Verwaayen, que ejercía el máximo cargo directivo en Alcatel-Lucent desde hace cuatro años y medio, reafirmó que permanecerá al frente de la compañia mientras el Consejo encuentra un heredero.
Alcatel-Lucent ha sido una gran parte de mi vida,, por lo que no buscar un nuevo mandato constituye una iniciativa compleja, pese a que tenía claro que ahora es el momento adecuado para que el Consejo busque un nuevo liderazgo, sugirió el consejero delegado.

Durante su mandato, las acciones de Alcatel-Lucent han perdido el 70 por centena de su importe en bolsa, alastradas por la rivalidad de empresas asiáticas, ante lo que la multinacional con sede en París ha tratado de reaccionar con una serie de horarios de ajuste, el último de los cuales, declarado el anterior mes de julio, prevé disminuir la plantilla en 5000. efectivos durante 2013.
El comunicado de la marcha de Verwaayen coincidió con la llegada de las cuentas anuales de la compañía, que registró pérdidas de 1374. millones de euros en 2012,, en contraste con el patrimonio positivo de 1095. millones del ejercicio pasado, mientras su facturación bajó un 5,7 por cien, hasta 14446. millones.

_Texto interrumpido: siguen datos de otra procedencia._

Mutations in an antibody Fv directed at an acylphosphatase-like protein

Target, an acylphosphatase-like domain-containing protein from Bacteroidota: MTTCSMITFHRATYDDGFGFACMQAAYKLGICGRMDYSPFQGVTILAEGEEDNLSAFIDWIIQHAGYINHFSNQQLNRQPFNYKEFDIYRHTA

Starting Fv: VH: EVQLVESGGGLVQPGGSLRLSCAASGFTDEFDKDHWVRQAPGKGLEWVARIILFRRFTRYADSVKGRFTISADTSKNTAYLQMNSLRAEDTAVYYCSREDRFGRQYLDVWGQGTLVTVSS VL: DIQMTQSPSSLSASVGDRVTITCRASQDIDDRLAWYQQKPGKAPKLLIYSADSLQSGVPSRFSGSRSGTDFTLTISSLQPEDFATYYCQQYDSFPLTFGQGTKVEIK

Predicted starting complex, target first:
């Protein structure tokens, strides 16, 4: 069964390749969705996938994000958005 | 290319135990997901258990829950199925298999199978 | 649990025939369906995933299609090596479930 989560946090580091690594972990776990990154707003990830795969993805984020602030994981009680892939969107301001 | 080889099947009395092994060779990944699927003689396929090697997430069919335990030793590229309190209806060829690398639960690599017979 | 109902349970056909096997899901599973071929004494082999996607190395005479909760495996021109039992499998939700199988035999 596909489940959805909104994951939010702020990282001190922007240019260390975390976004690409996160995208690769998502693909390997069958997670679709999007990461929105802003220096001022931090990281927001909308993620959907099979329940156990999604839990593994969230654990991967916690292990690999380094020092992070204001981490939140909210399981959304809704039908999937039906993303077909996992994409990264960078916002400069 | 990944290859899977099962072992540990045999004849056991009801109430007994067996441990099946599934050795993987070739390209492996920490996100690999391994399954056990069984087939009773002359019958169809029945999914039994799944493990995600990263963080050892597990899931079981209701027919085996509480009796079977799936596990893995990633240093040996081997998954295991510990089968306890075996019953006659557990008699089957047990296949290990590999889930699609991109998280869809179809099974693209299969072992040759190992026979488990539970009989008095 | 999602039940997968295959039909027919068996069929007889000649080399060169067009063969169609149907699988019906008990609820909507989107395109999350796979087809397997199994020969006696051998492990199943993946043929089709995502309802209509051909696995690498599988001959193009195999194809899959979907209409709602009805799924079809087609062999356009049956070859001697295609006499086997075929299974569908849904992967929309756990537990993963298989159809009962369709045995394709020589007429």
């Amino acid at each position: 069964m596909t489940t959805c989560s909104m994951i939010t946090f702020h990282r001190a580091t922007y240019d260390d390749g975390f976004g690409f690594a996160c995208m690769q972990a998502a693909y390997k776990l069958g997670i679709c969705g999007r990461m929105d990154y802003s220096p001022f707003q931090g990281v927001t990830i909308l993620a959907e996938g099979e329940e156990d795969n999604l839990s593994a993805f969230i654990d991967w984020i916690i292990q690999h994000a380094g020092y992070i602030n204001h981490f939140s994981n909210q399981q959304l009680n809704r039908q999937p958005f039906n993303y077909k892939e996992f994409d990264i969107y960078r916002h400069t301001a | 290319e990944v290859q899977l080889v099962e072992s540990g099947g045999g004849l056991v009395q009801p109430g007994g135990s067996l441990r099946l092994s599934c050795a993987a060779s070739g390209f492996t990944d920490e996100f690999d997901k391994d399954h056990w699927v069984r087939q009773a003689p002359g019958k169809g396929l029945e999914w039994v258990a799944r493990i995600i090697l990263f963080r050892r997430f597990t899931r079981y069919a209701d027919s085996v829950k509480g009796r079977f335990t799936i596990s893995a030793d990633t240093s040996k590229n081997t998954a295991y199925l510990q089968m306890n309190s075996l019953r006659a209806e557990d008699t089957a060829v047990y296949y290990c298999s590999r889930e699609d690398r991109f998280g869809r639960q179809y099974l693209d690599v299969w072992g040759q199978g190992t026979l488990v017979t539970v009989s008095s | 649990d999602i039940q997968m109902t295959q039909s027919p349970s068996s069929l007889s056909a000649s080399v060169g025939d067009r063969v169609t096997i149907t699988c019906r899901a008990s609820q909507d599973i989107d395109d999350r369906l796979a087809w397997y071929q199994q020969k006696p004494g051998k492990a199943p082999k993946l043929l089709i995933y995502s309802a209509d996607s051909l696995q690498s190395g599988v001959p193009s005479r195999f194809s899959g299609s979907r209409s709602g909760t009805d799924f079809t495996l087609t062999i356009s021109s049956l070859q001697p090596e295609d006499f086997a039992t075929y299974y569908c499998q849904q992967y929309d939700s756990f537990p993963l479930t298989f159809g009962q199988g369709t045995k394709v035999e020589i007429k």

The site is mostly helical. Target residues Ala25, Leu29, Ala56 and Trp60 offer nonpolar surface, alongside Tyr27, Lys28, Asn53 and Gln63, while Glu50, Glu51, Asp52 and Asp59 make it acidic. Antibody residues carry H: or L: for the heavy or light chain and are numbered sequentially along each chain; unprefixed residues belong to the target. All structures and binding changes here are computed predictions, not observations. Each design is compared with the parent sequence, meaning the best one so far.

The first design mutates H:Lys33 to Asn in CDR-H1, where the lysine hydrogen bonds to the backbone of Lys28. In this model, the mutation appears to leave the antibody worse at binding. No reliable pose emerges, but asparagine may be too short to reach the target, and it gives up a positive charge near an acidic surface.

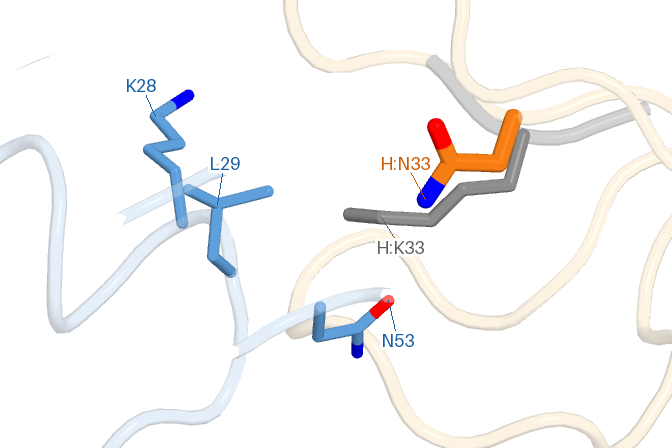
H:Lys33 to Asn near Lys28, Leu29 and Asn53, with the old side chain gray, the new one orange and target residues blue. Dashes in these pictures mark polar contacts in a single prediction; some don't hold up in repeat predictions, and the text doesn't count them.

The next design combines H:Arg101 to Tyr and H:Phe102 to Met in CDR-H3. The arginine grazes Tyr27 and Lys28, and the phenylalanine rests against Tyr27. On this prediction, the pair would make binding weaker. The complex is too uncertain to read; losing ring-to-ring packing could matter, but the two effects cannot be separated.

Los productos de la multinacional en 2012 evidencian un impacto lesivo de 490 millones de euros ajustado con la reestructuración del grupo, así como de otros 894 millones por la depreciación de materiales activos de la empresa.

En el cuarto trimestre del periodo, Alcatel-Lucent registró pérdidas de 1372. millones de euros, frente a las ventajas de 572 millones del mismo tiempo del periodo pasado, puesto que la mayor parte de estas cargas extraordinarias se contabilizaron en el último trimestre del ejercicio.